131k views
1 vote
you are planning to buy $10,000 worth of ibm and $30,000 worth of apple stock. according to an analyst, the expected returns for next year are 7% for ibm and 10% for apple, with a standard deviation of 16% for ibm and 30% for apple. the risk-free rate is 4%. the correlation between the two stocks' returns is 0.42. what is ibm's sharpe ratio? round to two decimal places.

User Daniel Kua
by
7.0k points

2 Answers

4 votes

Final answer:

IBM's Sharpe ratio is calculated using the expected return, risk-free rate, and standard deviation for IBM. The formula yields a Sharpe ratio of 0.1875, which rounds to 0.19 when rounded to two decimal places.

Step-by-step explanation:

To calculate the Sharpe ratio for IBM stock, we use the formula:

Sharpe ratio = (Expected return of the asset - Risk-free rate) / Standard deviation of the asset

Given the information:

Expected return for IBM: 7%

Risk-free rate: 4%

Standard deviation for IBM: 16%

Now let's plug in the values:

Sharpe ratio for IBM = (0.07 - 0.04) / 0.16 = 0.1875

When rounded to two decimal places, IBM's Sharpe ratio is 0.19.

User Updater
by
8.1k points
1 vote

Final answer:

The Sharpe ratio for IBM is approximately 0.19 when rounded to two decimal places.

Step-by-step explanation:

The Sharpe ratio is a measure of risk-adjusted return and it helps investors evaluate the return generated by an investment compared to its risk. To calculate the Sharpe ratio, we subtract the risk-free rate from the expected return of the investment and divide it by the standard deviation of the investment.
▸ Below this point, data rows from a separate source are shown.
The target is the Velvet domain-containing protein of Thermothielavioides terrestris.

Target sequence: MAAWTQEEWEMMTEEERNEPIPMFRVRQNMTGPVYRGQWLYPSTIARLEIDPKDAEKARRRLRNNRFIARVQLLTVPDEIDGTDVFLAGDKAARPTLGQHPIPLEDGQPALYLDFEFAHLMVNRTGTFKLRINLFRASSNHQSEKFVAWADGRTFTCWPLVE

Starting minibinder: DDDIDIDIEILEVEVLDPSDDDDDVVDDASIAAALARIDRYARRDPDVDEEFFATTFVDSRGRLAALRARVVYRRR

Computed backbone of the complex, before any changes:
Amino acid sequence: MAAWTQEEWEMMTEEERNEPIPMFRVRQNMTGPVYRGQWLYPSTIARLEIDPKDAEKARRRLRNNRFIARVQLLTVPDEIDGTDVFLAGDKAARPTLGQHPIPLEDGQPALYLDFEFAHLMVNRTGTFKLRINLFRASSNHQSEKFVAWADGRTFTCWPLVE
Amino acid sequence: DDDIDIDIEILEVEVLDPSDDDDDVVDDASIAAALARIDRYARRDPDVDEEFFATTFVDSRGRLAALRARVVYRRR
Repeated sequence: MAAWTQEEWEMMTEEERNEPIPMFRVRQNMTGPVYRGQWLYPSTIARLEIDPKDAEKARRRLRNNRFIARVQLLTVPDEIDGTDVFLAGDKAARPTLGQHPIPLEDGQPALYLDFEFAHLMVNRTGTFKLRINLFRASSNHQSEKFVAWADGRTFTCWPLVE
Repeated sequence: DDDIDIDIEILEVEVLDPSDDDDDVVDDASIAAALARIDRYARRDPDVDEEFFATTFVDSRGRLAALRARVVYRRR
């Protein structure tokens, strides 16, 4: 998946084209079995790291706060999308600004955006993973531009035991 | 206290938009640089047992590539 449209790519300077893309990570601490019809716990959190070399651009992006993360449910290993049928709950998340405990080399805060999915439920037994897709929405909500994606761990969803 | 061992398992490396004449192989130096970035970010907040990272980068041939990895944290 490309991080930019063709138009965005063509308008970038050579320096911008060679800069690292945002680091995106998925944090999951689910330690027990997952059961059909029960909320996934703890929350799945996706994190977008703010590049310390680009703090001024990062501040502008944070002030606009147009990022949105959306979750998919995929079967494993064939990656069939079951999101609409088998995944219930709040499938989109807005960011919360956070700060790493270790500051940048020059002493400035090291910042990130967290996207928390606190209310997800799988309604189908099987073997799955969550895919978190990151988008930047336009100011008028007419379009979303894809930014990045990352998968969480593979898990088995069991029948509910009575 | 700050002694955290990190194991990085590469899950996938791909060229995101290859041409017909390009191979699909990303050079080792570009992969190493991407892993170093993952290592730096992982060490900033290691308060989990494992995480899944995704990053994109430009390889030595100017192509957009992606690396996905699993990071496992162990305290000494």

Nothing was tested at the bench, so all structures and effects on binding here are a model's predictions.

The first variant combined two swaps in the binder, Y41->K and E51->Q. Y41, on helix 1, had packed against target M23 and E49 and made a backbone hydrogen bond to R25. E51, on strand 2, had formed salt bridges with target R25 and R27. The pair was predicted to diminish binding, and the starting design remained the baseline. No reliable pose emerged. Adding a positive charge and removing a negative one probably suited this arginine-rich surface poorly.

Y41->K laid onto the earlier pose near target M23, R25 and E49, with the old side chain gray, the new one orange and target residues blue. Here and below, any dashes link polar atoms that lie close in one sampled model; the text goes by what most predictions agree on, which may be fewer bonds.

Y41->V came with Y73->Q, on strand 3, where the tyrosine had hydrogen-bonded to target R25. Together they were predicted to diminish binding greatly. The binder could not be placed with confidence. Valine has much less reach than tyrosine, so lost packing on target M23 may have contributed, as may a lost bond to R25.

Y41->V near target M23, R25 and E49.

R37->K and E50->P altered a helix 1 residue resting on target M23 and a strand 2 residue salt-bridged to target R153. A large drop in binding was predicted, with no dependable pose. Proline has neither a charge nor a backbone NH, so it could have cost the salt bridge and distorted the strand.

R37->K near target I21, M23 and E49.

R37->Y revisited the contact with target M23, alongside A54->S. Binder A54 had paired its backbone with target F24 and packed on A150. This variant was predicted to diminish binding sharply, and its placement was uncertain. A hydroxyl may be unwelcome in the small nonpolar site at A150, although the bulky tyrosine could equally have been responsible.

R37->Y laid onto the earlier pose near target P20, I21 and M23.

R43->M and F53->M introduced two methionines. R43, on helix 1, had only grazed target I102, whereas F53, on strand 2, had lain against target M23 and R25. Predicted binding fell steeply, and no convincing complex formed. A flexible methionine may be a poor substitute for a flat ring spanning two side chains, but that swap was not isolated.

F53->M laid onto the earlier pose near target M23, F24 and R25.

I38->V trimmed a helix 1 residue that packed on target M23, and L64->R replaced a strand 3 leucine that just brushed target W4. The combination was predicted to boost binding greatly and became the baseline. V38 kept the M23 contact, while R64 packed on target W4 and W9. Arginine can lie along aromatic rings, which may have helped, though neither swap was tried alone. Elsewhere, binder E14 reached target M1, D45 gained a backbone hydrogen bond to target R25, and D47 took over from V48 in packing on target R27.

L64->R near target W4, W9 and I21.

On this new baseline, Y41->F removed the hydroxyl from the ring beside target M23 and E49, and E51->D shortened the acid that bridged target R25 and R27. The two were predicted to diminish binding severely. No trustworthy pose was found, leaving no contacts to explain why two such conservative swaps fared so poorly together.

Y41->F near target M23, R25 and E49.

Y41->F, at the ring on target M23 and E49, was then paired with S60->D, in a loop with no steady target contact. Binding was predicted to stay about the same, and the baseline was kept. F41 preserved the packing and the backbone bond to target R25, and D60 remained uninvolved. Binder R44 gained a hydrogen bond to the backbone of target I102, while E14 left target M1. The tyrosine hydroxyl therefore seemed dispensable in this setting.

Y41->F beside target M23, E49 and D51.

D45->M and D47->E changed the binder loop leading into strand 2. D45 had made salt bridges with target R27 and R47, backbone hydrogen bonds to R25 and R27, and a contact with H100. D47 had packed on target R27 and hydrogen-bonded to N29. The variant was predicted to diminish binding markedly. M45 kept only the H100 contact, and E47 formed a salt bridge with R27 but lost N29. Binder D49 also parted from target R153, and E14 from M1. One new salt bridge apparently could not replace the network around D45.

In this case, the expected return for IBM is 7% and the standard deviation is 16%.

The Sharpe ratio for IBM can be calculated as follows:

Sharpe ratio = (Expected return - Risk-free rate) / Standard deviation

= (0.07 - 0.04) / 0.16

= 0.03 / 0.16

= 0.1875

Therefore, IBM's Sharpe ratio is approximately 0.19 when rounded to two decimal places.